- Lindoï Location within Cameroon
- Coordinates: 3°45′N 11°06′E﻿ / ﻿3.750°N 11.100°E
- Country: Cameroon
- Region: Centre
- Department: Nyong-et-Kellé
- Commune: Bondjock

Government
- • Mayor: André Libam

Population (2005)
- • Total: 1,973

= Lindoï =

Lindoï (/fr/) is a village in the Centre Region of Cameroon, located in the Bondjock commune of the Nyong-et-Kéllé department.

== History ==
When Lindoï was created in 1941, the village was named "Mambine" which means "fruit-bearing tree" in Bassa by General Reli, who oversaw the region during the colonial era. After administrative cutbacks and during the decentralization process, Mambine was formed from its territories in Bondjock and Matomb and placed under the jurisdiction of Bondjock. From 1941 until 2009, the village has had four leaders from one ruling family. In 2009, the mayor was André Libam.

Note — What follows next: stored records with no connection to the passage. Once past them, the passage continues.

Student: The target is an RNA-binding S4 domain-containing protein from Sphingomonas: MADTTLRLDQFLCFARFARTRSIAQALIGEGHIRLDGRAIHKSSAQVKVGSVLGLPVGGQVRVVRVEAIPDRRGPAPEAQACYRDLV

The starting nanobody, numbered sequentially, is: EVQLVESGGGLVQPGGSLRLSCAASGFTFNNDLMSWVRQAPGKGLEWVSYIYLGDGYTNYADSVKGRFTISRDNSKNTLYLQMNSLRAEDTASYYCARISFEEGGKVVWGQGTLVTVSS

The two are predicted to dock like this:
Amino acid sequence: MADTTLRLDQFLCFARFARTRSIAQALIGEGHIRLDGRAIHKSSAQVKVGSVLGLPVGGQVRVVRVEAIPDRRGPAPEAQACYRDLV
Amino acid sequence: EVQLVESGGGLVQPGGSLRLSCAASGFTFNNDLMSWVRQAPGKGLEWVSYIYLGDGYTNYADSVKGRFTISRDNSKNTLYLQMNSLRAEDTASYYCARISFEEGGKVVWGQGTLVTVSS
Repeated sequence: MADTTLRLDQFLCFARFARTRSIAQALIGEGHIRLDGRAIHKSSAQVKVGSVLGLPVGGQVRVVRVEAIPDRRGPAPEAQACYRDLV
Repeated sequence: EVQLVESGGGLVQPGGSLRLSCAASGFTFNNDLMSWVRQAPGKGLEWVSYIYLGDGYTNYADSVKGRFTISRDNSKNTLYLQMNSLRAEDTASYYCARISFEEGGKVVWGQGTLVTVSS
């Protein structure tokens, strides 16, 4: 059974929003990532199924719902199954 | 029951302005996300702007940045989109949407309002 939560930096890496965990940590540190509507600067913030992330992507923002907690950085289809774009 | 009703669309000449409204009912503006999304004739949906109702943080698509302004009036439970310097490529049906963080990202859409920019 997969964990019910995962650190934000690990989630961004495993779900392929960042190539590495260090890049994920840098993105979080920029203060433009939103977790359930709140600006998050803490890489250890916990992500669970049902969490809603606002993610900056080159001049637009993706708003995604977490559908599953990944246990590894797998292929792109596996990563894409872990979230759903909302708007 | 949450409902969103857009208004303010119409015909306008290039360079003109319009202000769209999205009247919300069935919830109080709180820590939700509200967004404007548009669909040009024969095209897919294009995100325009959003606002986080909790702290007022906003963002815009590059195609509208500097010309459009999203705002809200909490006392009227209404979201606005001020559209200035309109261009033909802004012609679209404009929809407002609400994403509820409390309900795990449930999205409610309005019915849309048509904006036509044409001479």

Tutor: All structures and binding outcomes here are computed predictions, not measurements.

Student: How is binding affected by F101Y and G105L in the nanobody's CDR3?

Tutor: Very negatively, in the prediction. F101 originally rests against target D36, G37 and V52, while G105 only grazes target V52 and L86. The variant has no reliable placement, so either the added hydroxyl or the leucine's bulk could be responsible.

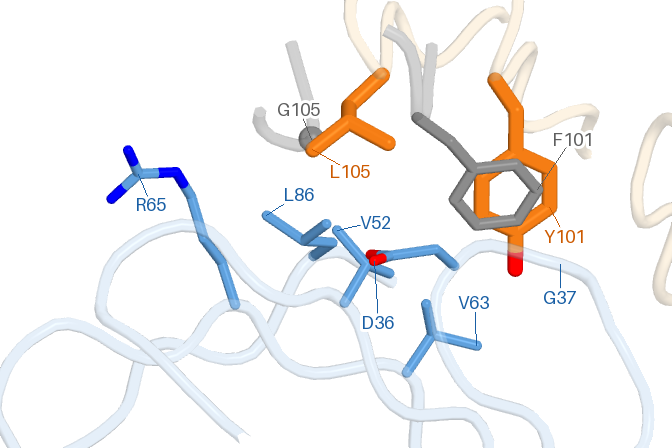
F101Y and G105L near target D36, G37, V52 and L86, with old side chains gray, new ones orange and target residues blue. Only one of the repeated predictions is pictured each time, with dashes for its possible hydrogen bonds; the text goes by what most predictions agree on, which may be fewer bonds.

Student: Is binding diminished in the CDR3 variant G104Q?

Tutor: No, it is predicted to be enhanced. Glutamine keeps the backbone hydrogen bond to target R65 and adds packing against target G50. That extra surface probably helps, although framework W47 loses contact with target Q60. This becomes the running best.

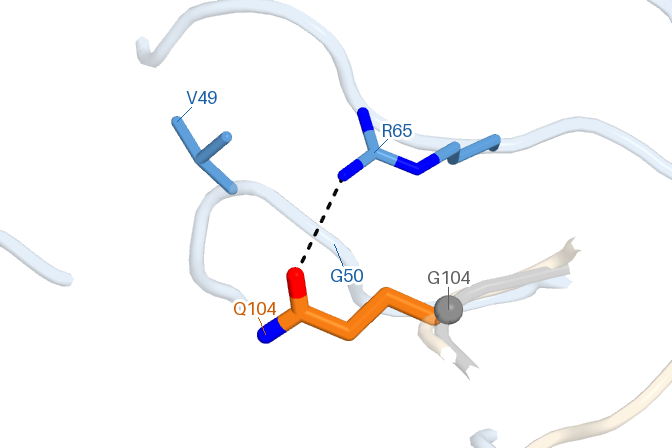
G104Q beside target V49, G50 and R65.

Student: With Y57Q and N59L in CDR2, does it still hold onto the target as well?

== Population and Society ==

Lindoï was recorded as having 1,973 inhabitants in the 2005 census, and its majority ethnic group is Bassa. Young people comprise 85% of the population. The village has one comprehensive public school, a general private secondary school, and a public secondary school. Despite these educational facilities, their gross enrolment ratio remains low. Lindoï has one Catholic and one Presbyterian parish, and several Christian Revival churches. Homes are built out of adobe, dry bamboo and baked mud bricks. Several borehole wells provide the town with water.